倘若我告诉你,之前我的洒脱与淡然,不过都是掩饰,你会诧异吗?
是雷然,心疼,还是猎奇呢?
我努力控制好笑,像不曾被三生池的水灼伤。
才能让真正爱我的人安心,我是如此这般想。
毕竟,辽远的荒漠一座青山的假象遮不住,才不会有人问我。
你真的没事吗?
我没事。
多撒几次谎,不就当真了吗?人类都这样。
事到如今,我才敢饮一杯月,里面没有过去和故乡。
直到有人再次复问,颜凉呀,你真的没事吧。
隔了三天,回复一句,好了一大半了吧。
嗨,不就是他的谎言最终掩盖不了真相,我的艺术化不了满是疮痍的伤。
我常常灵魂脱离肉体,审视自己的颓唐。
终于,与你的世纪纠葛,没有修到婚礼,也没有修到诗集,只是市集上的一种爱情事迹,而不能永远放入史籍。
我曾经无数次想过,那个人同我一同老去,伸手问暮霭沉沉的我问。
你看,这是几。
我笑如孩童说,是你。
我知道有人心里有一些遗憾,但是我跟他已经落幕,所以,请你们不要再鼓掌,我们不可能再返场,请大家离场。

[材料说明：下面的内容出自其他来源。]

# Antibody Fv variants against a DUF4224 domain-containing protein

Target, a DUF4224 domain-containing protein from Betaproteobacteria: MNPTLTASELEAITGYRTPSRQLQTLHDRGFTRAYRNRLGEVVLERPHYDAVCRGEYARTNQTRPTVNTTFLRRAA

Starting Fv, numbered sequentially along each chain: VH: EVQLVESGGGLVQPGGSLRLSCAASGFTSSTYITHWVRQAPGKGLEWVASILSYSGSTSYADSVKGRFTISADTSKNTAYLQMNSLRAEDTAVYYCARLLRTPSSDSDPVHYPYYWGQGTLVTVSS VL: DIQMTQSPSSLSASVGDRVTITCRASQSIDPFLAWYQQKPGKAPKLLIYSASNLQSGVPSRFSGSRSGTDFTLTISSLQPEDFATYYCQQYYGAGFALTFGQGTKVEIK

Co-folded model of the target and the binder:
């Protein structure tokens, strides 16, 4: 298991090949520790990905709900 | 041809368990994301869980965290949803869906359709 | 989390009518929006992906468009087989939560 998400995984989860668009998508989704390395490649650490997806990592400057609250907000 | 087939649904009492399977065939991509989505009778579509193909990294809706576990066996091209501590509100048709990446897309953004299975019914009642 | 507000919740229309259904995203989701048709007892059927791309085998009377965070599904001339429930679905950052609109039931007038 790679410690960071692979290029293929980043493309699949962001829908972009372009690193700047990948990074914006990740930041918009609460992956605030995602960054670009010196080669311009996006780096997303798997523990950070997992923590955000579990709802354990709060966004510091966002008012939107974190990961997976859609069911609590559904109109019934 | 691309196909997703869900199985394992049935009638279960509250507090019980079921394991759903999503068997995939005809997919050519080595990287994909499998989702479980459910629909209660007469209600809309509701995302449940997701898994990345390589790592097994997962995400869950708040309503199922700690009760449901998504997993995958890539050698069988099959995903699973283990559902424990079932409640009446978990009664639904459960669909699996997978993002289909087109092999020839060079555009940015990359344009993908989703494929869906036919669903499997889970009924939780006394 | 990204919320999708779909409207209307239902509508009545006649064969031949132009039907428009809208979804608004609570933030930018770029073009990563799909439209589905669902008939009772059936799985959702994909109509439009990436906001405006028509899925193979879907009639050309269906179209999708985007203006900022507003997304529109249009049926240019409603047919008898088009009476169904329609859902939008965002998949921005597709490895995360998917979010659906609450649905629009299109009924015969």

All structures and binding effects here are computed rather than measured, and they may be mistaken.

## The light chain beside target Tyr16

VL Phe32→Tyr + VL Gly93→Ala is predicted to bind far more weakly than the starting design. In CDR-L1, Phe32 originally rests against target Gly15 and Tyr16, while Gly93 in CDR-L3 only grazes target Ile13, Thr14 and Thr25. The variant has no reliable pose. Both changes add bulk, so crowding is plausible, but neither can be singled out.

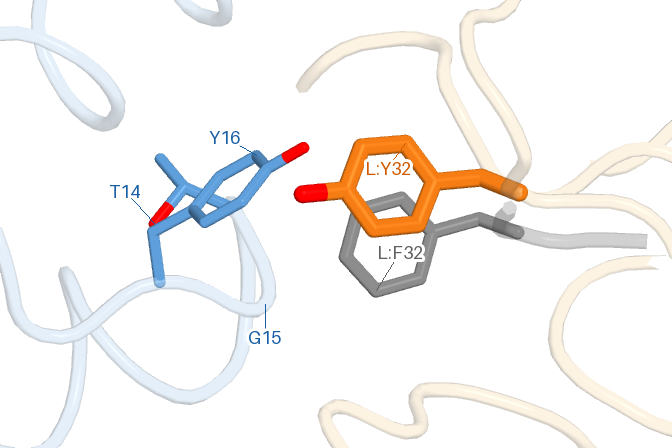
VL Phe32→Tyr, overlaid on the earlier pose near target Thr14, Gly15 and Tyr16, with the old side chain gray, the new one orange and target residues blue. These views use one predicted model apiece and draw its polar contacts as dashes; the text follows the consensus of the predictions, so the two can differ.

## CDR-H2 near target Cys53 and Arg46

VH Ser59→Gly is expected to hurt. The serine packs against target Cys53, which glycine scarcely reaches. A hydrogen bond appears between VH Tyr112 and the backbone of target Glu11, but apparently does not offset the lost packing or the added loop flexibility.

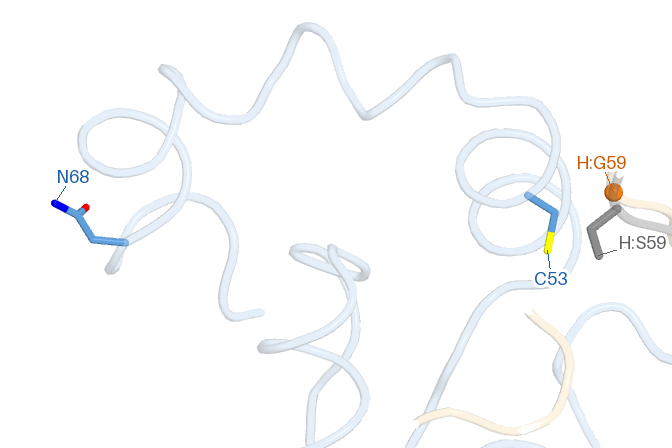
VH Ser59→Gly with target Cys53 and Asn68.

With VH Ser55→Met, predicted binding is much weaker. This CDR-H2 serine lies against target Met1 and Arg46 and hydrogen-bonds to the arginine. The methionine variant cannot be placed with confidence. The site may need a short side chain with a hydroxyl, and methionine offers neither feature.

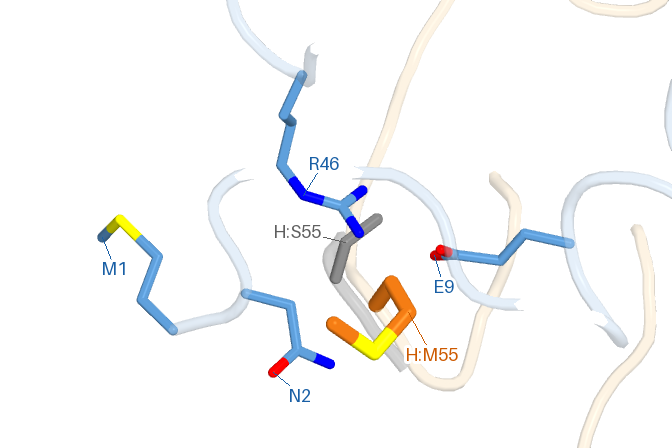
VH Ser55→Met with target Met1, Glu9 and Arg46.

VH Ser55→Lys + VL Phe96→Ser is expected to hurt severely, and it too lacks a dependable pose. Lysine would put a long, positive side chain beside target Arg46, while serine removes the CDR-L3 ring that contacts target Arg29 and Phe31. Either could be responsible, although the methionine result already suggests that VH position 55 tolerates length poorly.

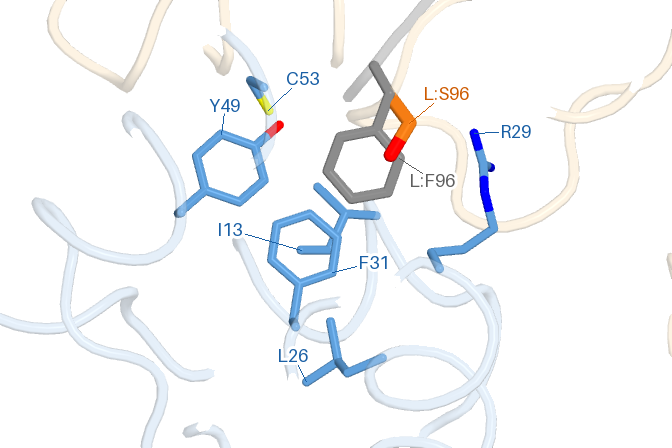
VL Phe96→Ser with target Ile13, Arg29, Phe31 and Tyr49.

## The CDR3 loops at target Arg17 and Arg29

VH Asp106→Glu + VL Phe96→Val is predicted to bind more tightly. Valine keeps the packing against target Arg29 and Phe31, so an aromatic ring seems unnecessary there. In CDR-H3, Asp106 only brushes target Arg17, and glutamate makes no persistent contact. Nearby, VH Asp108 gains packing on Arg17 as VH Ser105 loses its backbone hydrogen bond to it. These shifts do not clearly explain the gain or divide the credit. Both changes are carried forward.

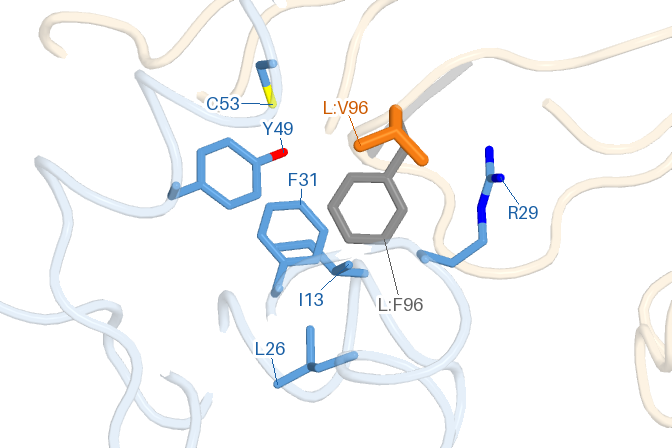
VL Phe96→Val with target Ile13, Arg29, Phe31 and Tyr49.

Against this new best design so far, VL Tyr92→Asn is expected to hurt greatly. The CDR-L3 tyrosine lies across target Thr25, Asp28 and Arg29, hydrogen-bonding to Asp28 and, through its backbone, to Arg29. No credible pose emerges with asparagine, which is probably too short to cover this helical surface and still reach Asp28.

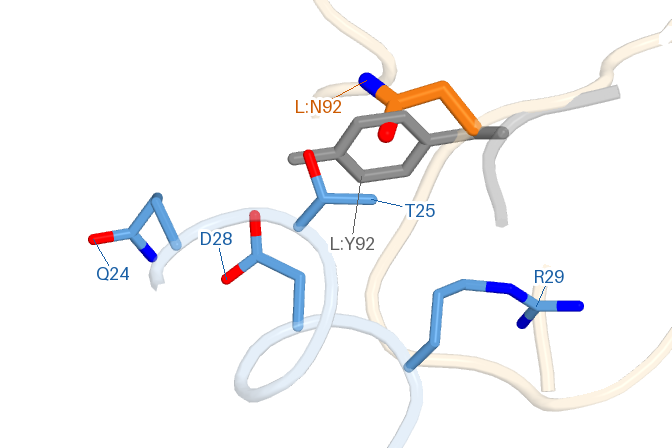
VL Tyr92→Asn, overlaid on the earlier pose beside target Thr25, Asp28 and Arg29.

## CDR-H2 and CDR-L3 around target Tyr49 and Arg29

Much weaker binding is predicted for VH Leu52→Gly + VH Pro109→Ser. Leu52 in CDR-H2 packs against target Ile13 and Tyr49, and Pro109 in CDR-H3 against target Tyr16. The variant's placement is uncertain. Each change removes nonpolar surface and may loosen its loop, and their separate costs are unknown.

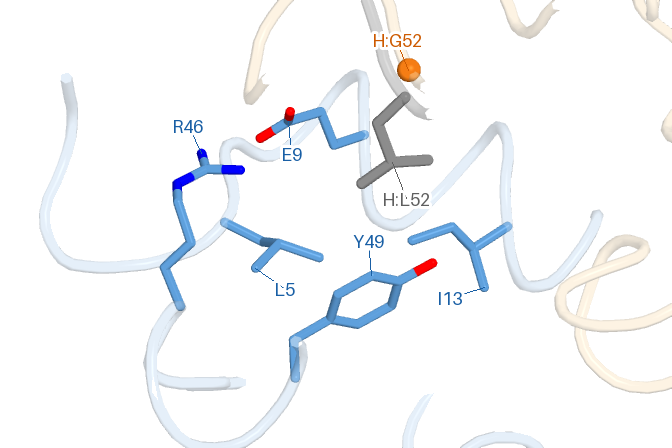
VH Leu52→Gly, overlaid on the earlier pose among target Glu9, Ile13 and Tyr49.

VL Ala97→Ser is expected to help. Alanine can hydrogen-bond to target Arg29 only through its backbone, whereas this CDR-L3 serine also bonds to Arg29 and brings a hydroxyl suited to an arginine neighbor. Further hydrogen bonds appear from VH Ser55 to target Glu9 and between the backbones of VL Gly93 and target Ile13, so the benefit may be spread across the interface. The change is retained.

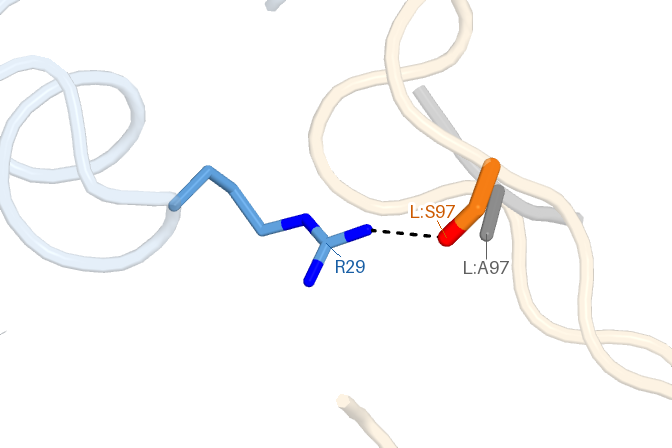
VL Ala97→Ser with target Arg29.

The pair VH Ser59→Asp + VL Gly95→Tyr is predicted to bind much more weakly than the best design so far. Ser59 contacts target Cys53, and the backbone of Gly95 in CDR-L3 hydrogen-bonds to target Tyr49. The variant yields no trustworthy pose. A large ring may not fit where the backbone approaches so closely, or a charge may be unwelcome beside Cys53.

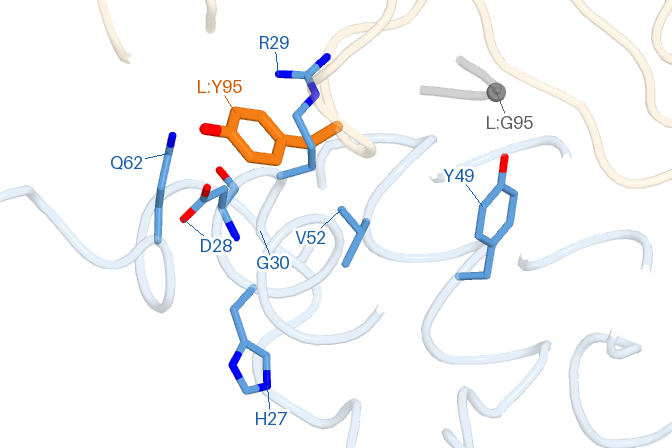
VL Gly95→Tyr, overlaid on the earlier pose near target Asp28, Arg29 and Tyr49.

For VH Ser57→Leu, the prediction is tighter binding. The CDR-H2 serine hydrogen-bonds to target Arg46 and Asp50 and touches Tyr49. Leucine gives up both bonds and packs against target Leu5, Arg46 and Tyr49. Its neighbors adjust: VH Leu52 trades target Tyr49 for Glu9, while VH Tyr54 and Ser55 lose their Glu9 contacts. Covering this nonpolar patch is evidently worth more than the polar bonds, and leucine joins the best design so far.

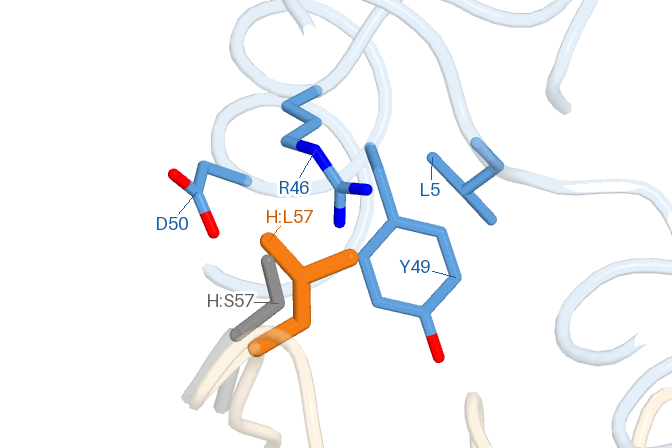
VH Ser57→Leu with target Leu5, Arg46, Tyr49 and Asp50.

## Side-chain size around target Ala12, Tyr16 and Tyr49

我不过是你爱而不得的寄托,我不过是你山水远赴的灵魂邮递员,我不过是你,是你,是你的青春里在风里笑得落拓的一个姑娘。
独立又倔强,还有什么呢,一身坦坦荡荡。
我为什么后来并未回顾一些牵肠,我不想得到慰籍,我不想沉浸悲伤。
其实,我不愿面对,回过头去看看我自己,当时有多慌,才造成了无法挽回的过失。
他有错,我未必没有。纵容他的放肆,娇纵他的蛮横,毫无原则的退让,你看,一个巴掌哪里拍得响?
但终究还是成就了各自的成长。
我终于学会了如何去爱人,沟通与督导,索取与拥抱。
他卸下了骄傲,问我过得好不好。
回到一步言情剧的老套,我却没有脱下外套。
毕竟天涯相隔以后,咖啡店想象的见面,不过是夕爷的词。所谓的独家记忆,也会被新的记忆更迭。
已经没有必要。
见了面能说什么,设定什么来聊?
我们曾经远离喧嚣,我们曾经夜半奔跑,我们曾经说好相伴到老。
原来,他对别人也说过了。
不是对我一个人好,不是我一个人是她的牵挂,不是我想的那样。
我又能带谁远离尘世,不过是在文艺里,暂时忘记喧嚣。
功名利禄,不过,一抔尘土。
但终究可以一衣一食,安稳一世。
我想紧紧拥着现在身边的,不是为了满足别人的期许,而回头。
我现在好不好,我从我的文艺里可以知道。
我们不许诺地久天长,随意自然进行下去就好。
每天吃吃喝喝,不就是尘世男女,该干的事?
分开与合伙,不都是正常的人际交往?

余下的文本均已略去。